**Saved entries:**
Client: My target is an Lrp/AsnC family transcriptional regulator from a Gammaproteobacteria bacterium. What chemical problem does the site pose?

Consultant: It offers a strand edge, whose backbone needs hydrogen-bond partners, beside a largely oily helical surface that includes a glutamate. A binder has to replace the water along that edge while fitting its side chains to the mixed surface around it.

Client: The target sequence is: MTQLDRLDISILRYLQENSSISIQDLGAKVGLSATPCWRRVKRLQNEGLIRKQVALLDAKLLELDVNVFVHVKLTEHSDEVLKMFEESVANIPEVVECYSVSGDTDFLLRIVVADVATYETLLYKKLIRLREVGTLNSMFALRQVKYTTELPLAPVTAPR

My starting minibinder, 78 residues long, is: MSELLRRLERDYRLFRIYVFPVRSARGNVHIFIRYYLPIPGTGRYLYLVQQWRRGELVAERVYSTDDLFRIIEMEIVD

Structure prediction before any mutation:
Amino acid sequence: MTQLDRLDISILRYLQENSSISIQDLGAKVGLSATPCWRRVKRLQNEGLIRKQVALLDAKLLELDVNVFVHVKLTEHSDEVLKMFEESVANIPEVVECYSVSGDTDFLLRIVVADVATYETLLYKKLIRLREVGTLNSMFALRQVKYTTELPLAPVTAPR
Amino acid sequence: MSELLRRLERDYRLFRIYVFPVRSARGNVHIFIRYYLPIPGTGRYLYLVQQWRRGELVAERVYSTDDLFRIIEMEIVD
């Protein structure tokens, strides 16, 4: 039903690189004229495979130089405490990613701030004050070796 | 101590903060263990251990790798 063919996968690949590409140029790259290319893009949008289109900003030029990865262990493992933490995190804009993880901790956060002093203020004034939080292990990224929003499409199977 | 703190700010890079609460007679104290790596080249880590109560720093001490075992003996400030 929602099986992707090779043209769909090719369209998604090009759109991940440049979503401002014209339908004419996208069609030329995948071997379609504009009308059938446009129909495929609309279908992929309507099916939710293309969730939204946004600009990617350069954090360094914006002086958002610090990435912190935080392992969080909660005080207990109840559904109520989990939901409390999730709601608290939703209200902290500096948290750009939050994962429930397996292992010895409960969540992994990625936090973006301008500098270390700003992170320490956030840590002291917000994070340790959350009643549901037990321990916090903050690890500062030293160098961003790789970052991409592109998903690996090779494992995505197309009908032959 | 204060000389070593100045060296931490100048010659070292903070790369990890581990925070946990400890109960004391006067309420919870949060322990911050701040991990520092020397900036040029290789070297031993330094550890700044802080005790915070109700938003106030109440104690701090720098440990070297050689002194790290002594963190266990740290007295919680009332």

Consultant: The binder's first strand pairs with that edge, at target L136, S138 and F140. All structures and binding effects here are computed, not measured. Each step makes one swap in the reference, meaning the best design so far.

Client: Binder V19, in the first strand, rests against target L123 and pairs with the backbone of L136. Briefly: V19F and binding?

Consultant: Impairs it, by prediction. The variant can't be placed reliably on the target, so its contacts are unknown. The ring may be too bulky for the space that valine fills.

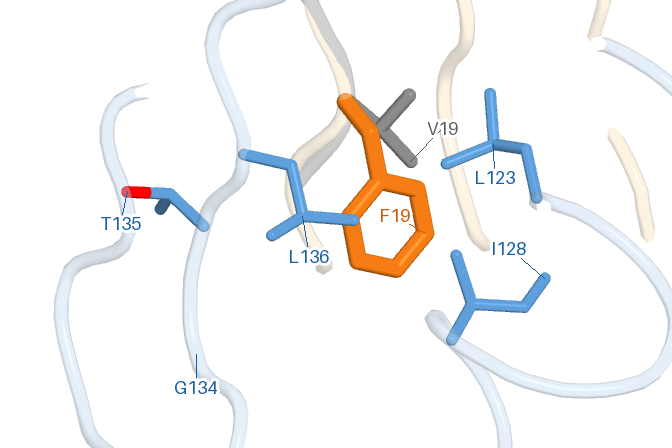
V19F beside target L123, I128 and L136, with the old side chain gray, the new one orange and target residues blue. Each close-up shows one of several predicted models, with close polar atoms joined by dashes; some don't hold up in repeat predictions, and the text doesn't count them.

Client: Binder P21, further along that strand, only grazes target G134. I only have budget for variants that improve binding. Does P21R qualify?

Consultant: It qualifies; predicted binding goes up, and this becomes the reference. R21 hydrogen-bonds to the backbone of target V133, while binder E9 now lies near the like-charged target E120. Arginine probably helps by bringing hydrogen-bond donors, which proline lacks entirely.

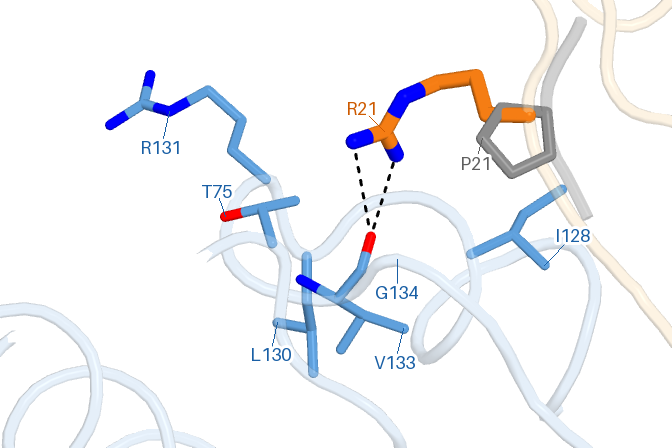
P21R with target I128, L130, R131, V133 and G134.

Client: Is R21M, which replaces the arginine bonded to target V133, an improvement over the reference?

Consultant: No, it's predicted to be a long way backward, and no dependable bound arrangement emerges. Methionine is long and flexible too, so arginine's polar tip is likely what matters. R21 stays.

**Exercise details:** Nothing but the records, copied exactly and stripped of pictures, should be returned.

**Solution for this task:**
Client: My target is an Lrp/AsnC family transcriptional regulator from a Gammaproteobacteria bacterium. What chemical problem does the site pose?

Consultant: It offers a strand edge, whose backbone needs hydrogen-bond partners, beside a largely oily helical surface that includes a glutamate. A binder has to replace the water along that edge while fitting its side chains to the mixed surface around it.

Client: The target sequence is: MTQLDRLDISILRYLQENSSISIQDLGAKVGLSATPCWRRVKRLQNEGLIRKQVALLDAKLLELDVNVFVHVKLTEHSDEVLKMFEESVANIPEVVECYSVSGDTDFLLRIVVADVATYETLLYKKLIRLREVGTLNSMFALRQVKYTTELPLAPVTAPR

My starting minibinder, 78 residues long, is: MSELLRRLERDYRLFRIYVFPVRSARGNVHIFIRYYLPIPGTGRYLYLVQQWRRGELVAERVYSTDDLFRIIEMEIVD

Structure prediction before any mutation:
Amino acid sequence: MTQLDRLDISILRYLQENSSISIQDLGAKVGLSATPCWRRVKRLQNEGLIRKQVALLDAKLLELDVNVFVHVKLTEHSDEVLKMFEESVANIPEVVECYSVSGDTDFLLRIVVADVATYETLLYKKLIRLREVGTLNSMFALRQVKYTTELPLAPVTAPR
Amino acid sequence: MSELLRRLERDYRLFRIYVFPVRSARGNVHIFIRYYLPIPGTGRYLYLVQQWRRGELVAERVYSTDDLFRIIEMEIVD
């Protein structure tokens, strides 16, 4: 039903690189004229495979130089405490990613701030004050070796 | 101590903060263990251990790798 063919996968690949590409140029790259290319893009949008289109900003030029990865262990493992933490995190804009993880901790956060002093203020004034939080292990990224929003499409199977 | 703190700010890079609460007679104290790596080249880590109560720093001490075992003996400030 929602099986992707090779043209769909090719369209998604090009759109991940440049979503401002014209339908004419996208069609030329995948071997379609504009009308059938446009129909495929609309279908992929309507099916939710293309969730939204946004600009990617350069954090360094914006002086958002610090990435912190935080392992969080909660005080207990109840559904109520989990939901409390999730709601608290939703209200902290500096948290750009939050994962429930397996292992010895409960969540992994990625936090973006301008500098270390700003992170320490956030840590002291917000994070340790959350009643549901037990321990916090903050690890500062030293160098961003790789970052991409592109998903690996090779494992995505197309009908032959 | 204060000389070593100045060296931490100048010659070292903070790369990890581990925070946990400890109960004391006067309420919870949060322990911050701040991990520092020397900036040029290789070297031993330094550890700044802080005790915070109700938003106030109440104690701090720098440990070297050689002194790290002594963190266990740290007295919680009332």

Consultant: The binder's first strand pairs with that edge, at target L136, S138 and F140. All structures and binding effects here are computed, not measured. Each step makes one swap in the reference, meaning the best design so far.

Client: Binder V19, in the first strand, rests against target L123 and pairs with the backbone of L136. Briefly: V19F and binding?

Consultant: Impairs it, by prediction. The variant can't be placed reliably on the target, so its contacts are unknown. The ring may be too bulky for the space that valine fills.

V19F beside target L123, I128 and L136, with the old side chain gray, the new one orange and target residues blue. Each close-up shows one of several predicted models, with close polar atoms joined by dashes; some don't hold up in repeat predictions, and the text doesn't count them.

Client: Binder P21, further along that strand, only grazes target G134. I only have budget for variants that improve binding. Does P21R qualify?

Consultant: It qualifies; predicted binding goes up, and this becomes the reference. R21 hydrogen-bonds to the backbone of target V133, while binder E9 now lies near the like-charged target E120. Arginine probably helps by bringing hydrogen-bond donors, which proline lacks entirely.

P21R with target I128, L130, R131, V133 and G134.

Client: Is R21M, which replaces the arginine bonded to target V133, an improvement over the reference?

Consultant: No, it's predicted to be a long way backward, and no dependable bound arrangement emerges. Methionine is long and flexible too, so arginine's polar tip is likely what matters. R21 stays.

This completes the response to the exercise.